A review on the current state of evaluating competing density forecasts is offered by Tay and Wallis (1990). Adopting a Bayesian perspective the common approach is to compare the expected loss of actions evaluated under alternative density forecasts. In our pure time series framework, however, a particular action is hardly available for forecast density comparisons. Alternatively one could concentrate on statistics directly derived from the simulated densities, such as first and second order moments or even quantiles. Due to the multivariate nature of the time series under consideration it is a nontrivial issue to rank alternative density forecasts in terms of these statistics.
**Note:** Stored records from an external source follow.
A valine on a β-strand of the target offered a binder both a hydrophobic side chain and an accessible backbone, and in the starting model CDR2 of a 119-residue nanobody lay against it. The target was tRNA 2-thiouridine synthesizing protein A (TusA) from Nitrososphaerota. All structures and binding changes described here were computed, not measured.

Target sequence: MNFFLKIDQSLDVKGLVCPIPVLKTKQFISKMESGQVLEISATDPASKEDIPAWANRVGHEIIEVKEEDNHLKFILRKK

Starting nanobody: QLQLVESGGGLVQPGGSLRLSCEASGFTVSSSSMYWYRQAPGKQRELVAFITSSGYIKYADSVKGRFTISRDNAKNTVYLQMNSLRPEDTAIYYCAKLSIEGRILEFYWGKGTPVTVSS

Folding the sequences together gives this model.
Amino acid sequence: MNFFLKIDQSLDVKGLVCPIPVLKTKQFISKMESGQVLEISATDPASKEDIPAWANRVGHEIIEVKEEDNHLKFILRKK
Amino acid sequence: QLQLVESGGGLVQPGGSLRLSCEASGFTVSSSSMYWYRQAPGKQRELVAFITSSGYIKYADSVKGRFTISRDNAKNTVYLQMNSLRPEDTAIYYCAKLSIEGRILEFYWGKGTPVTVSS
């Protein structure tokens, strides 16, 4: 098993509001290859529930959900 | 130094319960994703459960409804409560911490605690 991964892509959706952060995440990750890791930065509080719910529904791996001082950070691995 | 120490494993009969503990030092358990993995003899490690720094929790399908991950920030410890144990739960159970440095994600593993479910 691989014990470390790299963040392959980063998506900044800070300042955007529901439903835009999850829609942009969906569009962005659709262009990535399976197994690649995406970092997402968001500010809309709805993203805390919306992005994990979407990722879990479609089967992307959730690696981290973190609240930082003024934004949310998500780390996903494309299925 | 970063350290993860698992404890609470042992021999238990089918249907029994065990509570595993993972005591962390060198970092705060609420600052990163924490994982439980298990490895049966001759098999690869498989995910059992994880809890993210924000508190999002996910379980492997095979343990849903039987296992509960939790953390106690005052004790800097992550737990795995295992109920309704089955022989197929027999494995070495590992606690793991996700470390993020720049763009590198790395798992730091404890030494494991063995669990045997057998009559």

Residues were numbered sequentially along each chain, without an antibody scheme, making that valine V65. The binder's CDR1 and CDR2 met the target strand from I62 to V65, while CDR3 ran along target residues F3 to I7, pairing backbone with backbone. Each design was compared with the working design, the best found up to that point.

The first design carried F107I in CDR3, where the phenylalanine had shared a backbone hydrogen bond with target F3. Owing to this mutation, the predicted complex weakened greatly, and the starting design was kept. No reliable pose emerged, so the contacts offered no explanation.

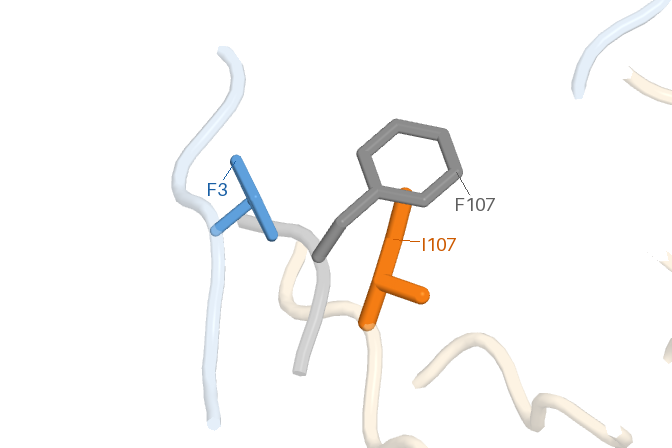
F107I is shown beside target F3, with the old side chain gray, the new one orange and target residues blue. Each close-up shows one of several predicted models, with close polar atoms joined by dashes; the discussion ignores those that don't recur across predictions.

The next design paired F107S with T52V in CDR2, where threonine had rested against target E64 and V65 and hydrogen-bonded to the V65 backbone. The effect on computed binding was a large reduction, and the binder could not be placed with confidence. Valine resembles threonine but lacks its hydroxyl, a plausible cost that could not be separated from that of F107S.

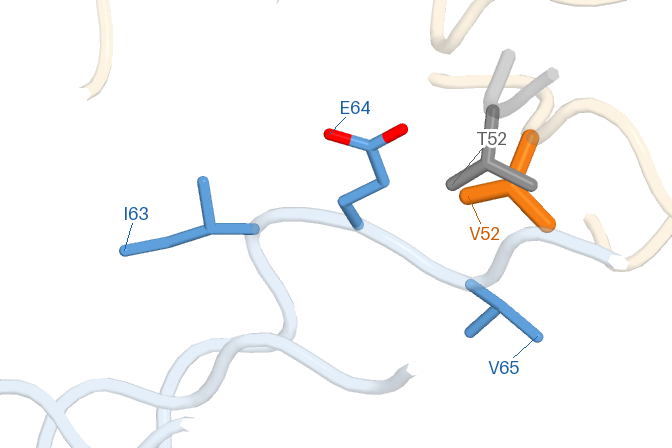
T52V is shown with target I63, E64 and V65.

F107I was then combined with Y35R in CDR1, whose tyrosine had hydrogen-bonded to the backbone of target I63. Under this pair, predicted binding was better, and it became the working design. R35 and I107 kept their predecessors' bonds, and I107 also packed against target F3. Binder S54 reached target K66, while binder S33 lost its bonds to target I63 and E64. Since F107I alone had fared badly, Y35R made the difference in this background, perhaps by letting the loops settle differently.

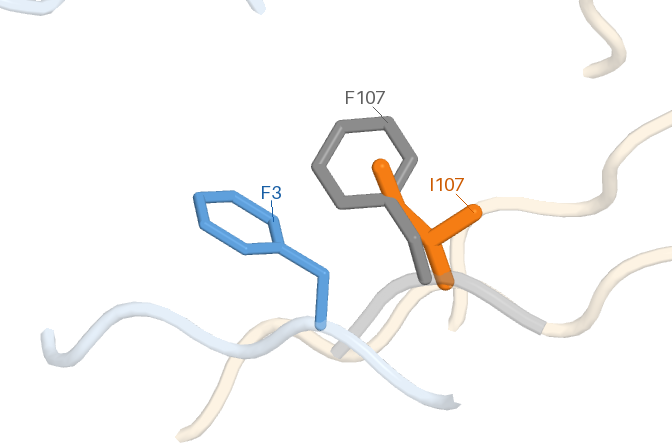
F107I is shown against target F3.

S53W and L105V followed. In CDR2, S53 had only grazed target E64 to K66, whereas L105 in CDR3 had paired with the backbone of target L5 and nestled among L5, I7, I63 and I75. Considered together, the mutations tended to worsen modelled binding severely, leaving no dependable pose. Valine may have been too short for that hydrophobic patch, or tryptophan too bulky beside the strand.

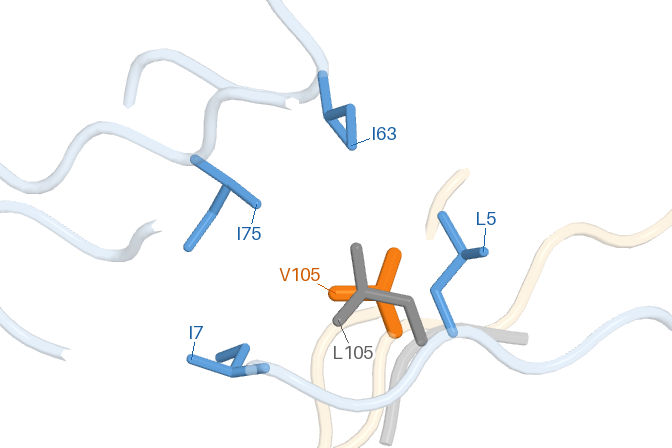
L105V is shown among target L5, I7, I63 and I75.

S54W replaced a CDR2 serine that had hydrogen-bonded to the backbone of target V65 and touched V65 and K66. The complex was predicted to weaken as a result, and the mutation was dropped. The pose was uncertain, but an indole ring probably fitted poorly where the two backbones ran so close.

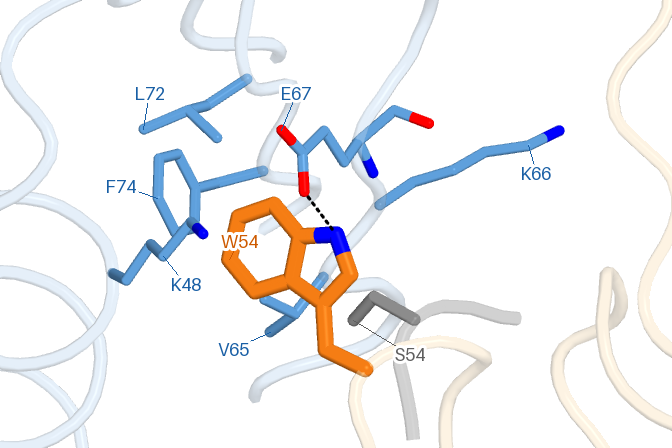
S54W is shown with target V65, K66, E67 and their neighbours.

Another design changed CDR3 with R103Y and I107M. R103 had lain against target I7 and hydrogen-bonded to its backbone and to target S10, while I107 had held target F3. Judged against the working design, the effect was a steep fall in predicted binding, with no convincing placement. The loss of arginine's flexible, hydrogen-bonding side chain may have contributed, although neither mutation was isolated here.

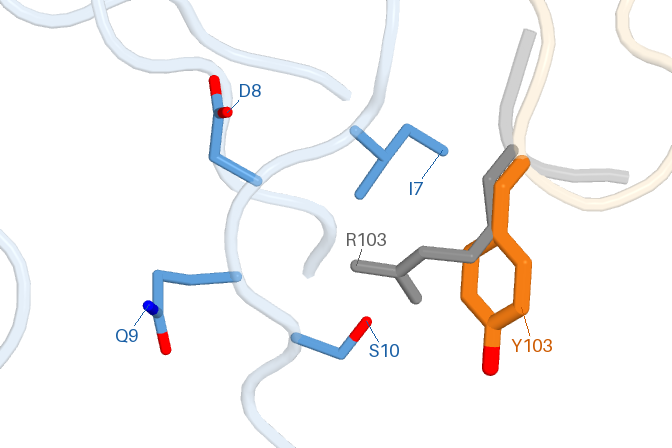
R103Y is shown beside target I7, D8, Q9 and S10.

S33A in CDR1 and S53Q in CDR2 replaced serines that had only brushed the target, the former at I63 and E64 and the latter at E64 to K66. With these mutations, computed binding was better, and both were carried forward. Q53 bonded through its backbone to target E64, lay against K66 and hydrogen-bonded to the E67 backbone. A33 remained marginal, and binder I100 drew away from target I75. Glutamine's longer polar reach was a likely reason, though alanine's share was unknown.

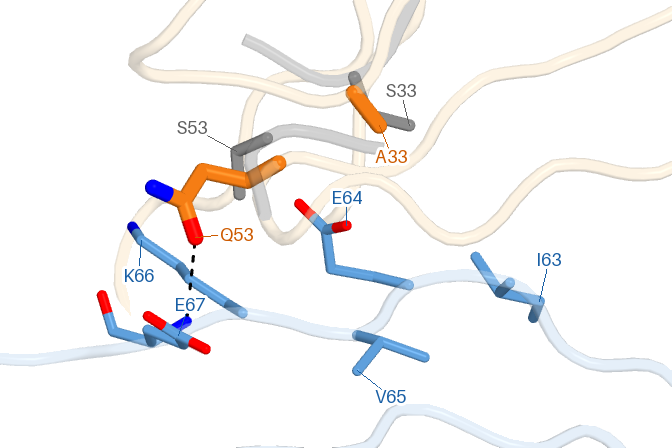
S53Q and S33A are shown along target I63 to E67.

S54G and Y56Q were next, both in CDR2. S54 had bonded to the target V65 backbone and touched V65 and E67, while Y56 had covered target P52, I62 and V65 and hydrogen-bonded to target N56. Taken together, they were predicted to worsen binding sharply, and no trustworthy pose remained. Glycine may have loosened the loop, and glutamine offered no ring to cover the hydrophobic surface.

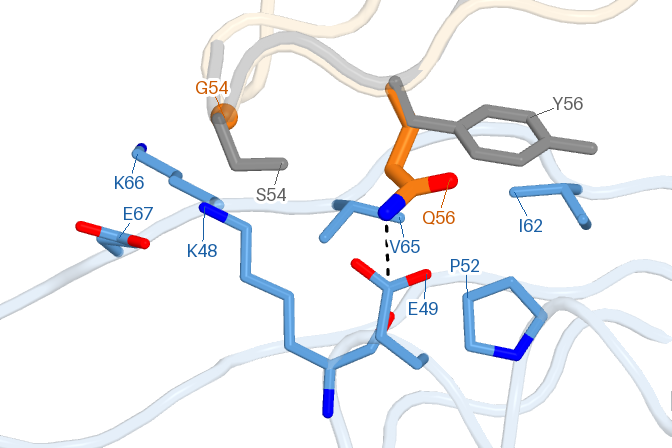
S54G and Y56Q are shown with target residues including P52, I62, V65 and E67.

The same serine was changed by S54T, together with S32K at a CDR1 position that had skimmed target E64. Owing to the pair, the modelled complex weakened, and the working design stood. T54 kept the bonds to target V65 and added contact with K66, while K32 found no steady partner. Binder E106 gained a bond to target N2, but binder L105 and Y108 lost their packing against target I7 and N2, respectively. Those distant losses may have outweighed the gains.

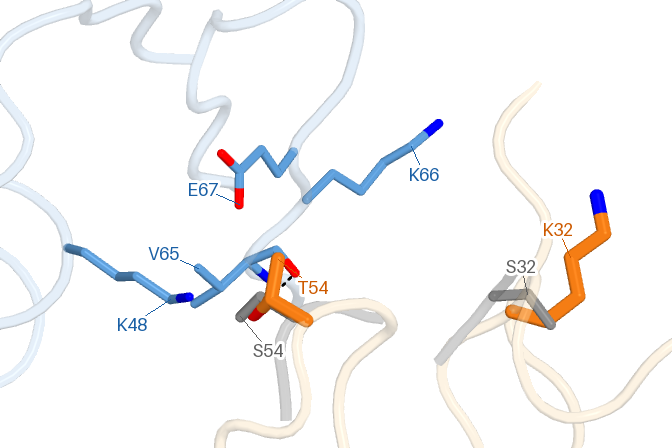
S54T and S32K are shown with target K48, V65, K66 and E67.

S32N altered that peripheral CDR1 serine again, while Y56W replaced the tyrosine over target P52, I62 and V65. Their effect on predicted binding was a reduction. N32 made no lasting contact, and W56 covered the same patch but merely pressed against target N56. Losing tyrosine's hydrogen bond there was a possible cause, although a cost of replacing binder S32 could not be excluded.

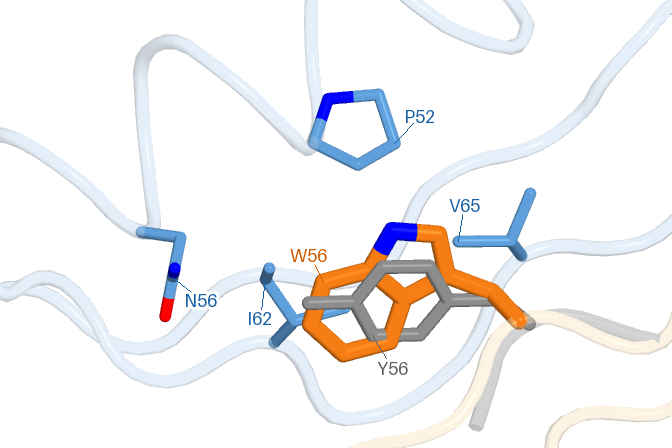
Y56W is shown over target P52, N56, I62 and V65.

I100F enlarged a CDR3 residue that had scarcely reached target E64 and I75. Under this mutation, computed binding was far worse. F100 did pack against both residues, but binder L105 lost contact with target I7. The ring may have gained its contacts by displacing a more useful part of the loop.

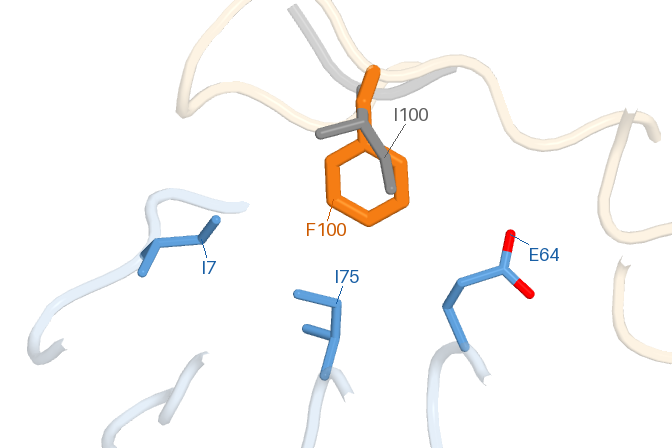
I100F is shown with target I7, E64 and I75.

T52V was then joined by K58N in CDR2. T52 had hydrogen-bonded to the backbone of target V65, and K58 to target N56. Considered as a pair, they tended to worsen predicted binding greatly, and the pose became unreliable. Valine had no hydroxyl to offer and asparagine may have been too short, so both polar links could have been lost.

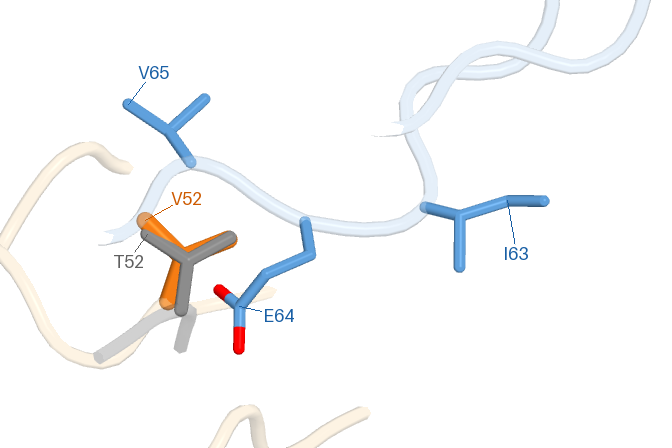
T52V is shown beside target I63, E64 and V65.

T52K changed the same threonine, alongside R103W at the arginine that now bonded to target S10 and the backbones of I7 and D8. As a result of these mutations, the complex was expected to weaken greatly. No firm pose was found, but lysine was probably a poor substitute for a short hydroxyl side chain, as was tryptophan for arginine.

Therefore, we regard a particular volatility model to be superior to another if it provides a higher simulated density estimate of the actual bivariate future exchange rate. This is accomplished by evaluating both densities at the actually realized exchange rate obtained from a bivariate kernel estimation. Since the latter comparison might suffer from different unconditional variances under univariate and multivariate volatility, the two simulated densities were rescaled to have identical variance. Performing the latter forecasting exercises iteratively over 3714 time points we can test if the bivariate volatility model outperforms the univariate one.

To formalize the latter ideas we define a success ratio $ SR_J$ as

$\displaystyle SR_J=\frac{1}{\vert J\vert}\sum_{t \in J }\boldsymbol{1}\{\hat{f}_{biv}(R_{t+5})> \hat{f}_{uni}(R_{t+5})\},$ (10.9)

where $ J$ denotes a time window containing $ \vert J\vert$ observations and $ \boldsymbol{1}$ an indicator function. $ \hat{f}_{biv}(R_{t+5})$ and $ \hat{f}_{uni}(R_{t+5})$ are the estimated densities of future exchange rates, which are simulated by the bivariate and univariate GARCH processes, respectively, and which are evaluated at the actual exchange rate levels $ R_{t+5}$. The simulations are performed in 21095 XFGmvol04.xpl .


Table 10.1: Time varying frequencies of the bivariate GARCH model outperforming the univariate one in terms of one-week-ahead forecasts (success ratio)
Time window $ J$ Success ratio $ SR_J$
1980 1981 0.744
1982 1983 0.757
1984 1985 0.793
1986 1987 0.788
1988 1989 0.806
1990 1991 0.807
1992 1994/4 0.856


Our results show that the bivariate model indeed outperforms the univariate one when both likelihoods are compared under the actual realizations of the exchange rate process. In 81.6% of all cases across the sample period, $ SR_J=0.816, \quad J=\{t:t= 1,...,T-5\},$ the bivariate model provides a better forecast. This is highly significant. In Table 10.1 we show that the overall superiority of the bivariate volatility approach is confirmed when considering subsamples of two-years length. A-priori one may expect the bivariate model to outperform the univariate one the larger (in absolute value) the covariance between both return processes is. To verify this argument we display in Figure 10.4 the empirical covariance estimates from Figure 10.2 jointly with the success ratio evaluated over overlapping time intervals of length $ \vert J\vert=80$.

Figure: Estimated covariance process from the bivariate GARCH model ( $ 10^4\hat{\sigma}_{12}$, blue) and success ratio over overlapping time intervals with window length 80 days (red).
\includegraphics[width=1.5\defpicwidth]{successfig.ps}

As is apparent from Figure 10.4 there is a close co-movement between the success ratio and the general trend of the covariance process, which confirms our expectations: the forecasting power of the bivariate GARCH model is particularly strong in periods where the DEM/USD and GBP/USD exchange rate returns exhibit a high covariance. For completeness it is worthwhile to mention that similar results are obtained if the window width is varied over reasonable choices of $ \vert J\vert$ ranging from 40 to 150.

With respect to financial practice and research we take our results as strong support for a multivariate approach towards asset price modeling. Whenever contemporaneous correlation across markets matters, the system approach offers essential advantages. To name a few areas of interest multivariate volatility models are supposed to yield useful insights for risk management, scenario analysis and option pricing.